WORK ORDER :: All lines from the opening of the data to the line containing "Predicted starting complex, target" must be returned unchanged, and only those lines.

RECORDS TO USE ::
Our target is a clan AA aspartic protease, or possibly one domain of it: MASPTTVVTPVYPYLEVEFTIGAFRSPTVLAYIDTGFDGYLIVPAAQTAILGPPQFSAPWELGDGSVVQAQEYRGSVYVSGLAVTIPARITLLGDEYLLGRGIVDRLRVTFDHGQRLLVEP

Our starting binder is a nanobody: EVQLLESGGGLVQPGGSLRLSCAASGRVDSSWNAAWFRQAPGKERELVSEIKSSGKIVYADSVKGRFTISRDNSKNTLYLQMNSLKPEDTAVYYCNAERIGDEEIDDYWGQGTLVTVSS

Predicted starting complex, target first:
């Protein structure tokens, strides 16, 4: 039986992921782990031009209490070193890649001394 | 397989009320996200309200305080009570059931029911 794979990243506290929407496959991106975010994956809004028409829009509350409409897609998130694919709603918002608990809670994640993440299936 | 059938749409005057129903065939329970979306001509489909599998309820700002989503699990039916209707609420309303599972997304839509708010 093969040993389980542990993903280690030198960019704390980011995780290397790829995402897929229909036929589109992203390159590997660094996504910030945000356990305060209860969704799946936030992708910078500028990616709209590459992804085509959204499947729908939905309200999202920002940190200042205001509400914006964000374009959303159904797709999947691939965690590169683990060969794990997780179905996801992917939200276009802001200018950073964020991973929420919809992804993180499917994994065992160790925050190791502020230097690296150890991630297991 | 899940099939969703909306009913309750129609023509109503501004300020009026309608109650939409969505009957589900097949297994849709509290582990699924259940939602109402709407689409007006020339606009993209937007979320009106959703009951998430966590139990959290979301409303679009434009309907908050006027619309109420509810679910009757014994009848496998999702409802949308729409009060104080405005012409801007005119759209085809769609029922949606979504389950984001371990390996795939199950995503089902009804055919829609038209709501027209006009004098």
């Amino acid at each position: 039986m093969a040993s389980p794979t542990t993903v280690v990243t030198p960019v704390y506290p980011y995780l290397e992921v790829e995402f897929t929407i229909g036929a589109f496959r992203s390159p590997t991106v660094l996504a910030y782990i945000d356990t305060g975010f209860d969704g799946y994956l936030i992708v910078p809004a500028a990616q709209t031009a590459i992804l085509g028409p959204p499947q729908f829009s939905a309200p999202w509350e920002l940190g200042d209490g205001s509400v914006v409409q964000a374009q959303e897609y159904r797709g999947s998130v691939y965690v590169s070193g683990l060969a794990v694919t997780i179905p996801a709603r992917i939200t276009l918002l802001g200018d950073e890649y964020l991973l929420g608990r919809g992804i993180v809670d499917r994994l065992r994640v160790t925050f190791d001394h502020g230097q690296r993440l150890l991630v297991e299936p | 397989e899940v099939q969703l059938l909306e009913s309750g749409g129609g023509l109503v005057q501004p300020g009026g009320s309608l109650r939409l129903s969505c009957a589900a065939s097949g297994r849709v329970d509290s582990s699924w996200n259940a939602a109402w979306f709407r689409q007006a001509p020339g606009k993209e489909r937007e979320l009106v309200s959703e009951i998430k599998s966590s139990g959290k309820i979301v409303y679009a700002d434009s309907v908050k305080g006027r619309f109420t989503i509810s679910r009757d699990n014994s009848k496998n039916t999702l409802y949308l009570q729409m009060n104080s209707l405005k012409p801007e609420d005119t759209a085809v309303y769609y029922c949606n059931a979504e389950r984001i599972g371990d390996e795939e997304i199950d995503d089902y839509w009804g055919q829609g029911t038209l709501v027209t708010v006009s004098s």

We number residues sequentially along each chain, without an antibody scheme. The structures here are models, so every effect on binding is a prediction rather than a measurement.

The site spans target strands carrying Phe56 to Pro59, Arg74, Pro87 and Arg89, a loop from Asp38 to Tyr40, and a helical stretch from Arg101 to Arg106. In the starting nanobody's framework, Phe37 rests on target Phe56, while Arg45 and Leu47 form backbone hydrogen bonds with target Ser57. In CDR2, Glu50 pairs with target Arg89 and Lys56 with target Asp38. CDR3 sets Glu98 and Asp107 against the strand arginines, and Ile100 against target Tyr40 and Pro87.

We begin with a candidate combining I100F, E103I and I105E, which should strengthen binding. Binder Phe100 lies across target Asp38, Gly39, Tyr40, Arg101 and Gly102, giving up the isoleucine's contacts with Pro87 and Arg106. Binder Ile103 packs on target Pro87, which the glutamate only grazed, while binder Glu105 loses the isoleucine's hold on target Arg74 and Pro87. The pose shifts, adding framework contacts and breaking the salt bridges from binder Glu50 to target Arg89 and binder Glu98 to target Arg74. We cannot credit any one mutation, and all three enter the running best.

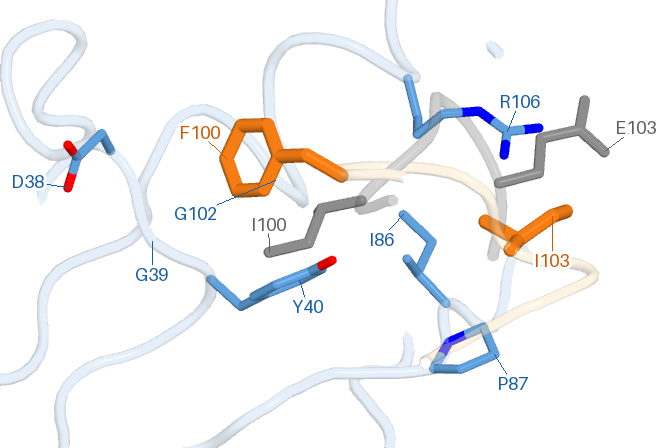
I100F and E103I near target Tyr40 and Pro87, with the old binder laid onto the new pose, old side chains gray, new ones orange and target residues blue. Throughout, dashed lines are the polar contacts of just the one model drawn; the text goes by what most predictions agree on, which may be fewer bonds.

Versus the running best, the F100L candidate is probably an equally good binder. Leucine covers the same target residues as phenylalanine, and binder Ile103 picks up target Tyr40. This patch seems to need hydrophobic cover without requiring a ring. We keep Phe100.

TASK ANSWER ::
Our target is a clan AA aspartic protease, or possibly one domain of it: MASPTTVVTPVYPYLEVEFTIGAFRSPTVLAYIDTGFDGYLIVPAAQTAILGPPQFSAPWELGDGSVVQAQEYRGSVYVSGLAVTIPARITLLGDEYLLGRGIVDRLRVTFDHGQRLLVEP

Our starting binder is a nanobody: EVQLLESGGGLVQPGGSLRLSCAASGRVDSSWNAAWFRQAPGKERELVSEIKSSGKIVYADSVKGRFTISRDNSKNTLYLQMNSLKPEDTAVYYCNAERIGDEEIDDYWGQGTLVTVSS

Predicted starting complex, target first:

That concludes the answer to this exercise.